▶ ACTION ITEM:
The lines to copy run from the one containing "## Round 1: Ala48Asp" to the last line of the entries; output those lines exactly and only them, without pictures.

*** Opening of DATA ***

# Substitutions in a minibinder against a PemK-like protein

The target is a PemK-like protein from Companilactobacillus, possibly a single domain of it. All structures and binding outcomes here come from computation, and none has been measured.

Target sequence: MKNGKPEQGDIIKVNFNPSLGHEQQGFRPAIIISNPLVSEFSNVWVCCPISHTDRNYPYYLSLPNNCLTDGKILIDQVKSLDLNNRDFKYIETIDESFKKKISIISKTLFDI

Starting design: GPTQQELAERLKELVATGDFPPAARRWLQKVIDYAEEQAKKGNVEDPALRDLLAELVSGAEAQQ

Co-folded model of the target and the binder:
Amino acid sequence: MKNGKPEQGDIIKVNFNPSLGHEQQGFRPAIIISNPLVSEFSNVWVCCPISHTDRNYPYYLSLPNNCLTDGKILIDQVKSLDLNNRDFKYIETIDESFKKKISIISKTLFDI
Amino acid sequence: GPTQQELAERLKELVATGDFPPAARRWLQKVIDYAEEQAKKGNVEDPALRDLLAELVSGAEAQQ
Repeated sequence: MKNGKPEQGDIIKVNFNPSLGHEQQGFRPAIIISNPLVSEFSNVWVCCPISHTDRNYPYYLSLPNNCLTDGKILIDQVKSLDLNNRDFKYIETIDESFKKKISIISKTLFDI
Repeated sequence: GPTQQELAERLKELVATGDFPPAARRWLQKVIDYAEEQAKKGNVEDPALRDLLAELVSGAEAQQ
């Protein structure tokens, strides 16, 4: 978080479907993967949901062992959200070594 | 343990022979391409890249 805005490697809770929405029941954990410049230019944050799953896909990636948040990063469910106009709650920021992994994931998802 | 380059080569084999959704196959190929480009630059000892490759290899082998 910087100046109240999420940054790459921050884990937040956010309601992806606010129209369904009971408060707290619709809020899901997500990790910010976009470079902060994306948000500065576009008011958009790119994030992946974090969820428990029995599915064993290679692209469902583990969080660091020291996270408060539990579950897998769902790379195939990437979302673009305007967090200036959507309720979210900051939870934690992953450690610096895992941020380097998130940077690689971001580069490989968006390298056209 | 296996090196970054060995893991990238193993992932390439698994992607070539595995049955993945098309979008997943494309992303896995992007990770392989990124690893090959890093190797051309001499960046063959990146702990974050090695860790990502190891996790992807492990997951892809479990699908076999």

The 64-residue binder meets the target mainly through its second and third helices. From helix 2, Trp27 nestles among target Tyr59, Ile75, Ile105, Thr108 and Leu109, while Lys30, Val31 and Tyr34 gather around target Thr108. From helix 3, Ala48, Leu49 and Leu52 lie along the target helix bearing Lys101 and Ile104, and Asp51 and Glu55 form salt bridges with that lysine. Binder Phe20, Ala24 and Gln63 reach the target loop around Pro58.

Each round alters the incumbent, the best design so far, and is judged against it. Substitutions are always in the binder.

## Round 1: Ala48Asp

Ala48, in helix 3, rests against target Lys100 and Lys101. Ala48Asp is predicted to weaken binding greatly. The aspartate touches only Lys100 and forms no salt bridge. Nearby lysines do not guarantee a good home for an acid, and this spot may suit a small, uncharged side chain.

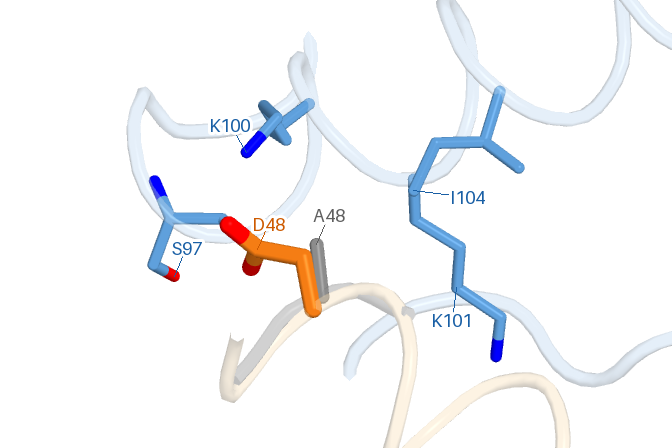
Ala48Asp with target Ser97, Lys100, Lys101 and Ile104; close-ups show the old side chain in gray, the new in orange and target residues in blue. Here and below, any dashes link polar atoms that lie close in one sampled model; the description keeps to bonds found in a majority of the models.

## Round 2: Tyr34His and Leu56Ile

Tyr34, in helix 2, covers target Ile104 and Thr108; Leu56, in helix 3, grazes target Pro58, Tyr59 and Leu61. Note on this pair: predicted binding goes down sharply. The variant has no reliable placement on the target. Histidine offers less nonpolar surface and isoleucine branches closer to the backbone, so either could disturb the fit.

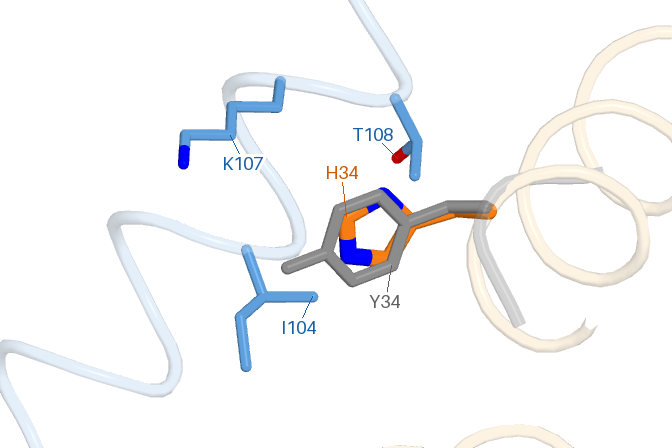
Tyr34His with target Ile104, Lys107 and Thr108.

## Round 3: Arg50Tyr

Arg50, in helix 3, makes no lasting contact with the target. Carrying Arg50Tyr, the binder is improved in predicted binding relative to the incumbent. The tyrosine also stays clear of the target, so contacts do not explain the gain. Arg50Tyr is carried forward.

*** Close of DATA ***

▶ EXPECTED OUTPUT:
## Round 1: Ala48Asp

Ala48, in helix 3, rests against target Lys100 and Lys101. Ala48Asp is predicted to weaken binding greatly. The aspartate touches only Lys100 and forms no salt bridge. Nearby lysines do not guarantee a good home for an acid, and this spot may suit a small, uncharged side chain.

Ala48Asp with target Ser97, Lys100, Lys101 and Ile104; close-ups show the old side chain in gray, the new in orange and target residues in blue. Here and below, any dashes link polar atoms that lie close in one sampled model; the description keeps to bonds found in a majority of the models.

## Round 2: Tyr34His and Leu56Ile

Tyr34, in helix 2, covers target Ile104 and Thr108; Leu56, in helix 3, grazes target Pro58, Tyr59 and Leu61. Note on this pair: predicted binding goes down sharply. The variant has no reliable placement on the target. Histidine offers less nonpolar surface and isoleucine branches closer to the backbone, so either could disturb the fit.

Tyr34His with target Ile104, Lys107 and Thr108.

## Round 3: Arg50Tyr

Arg50, in helix 3, makes no lasting contact with the target. Carrying Arg50Tyr, the binder is improved in predicted binding relative to the incumbent. The tyrosine also stays clear of the target, so contacts do not explain the gain. Arg50Tyr is carried forward.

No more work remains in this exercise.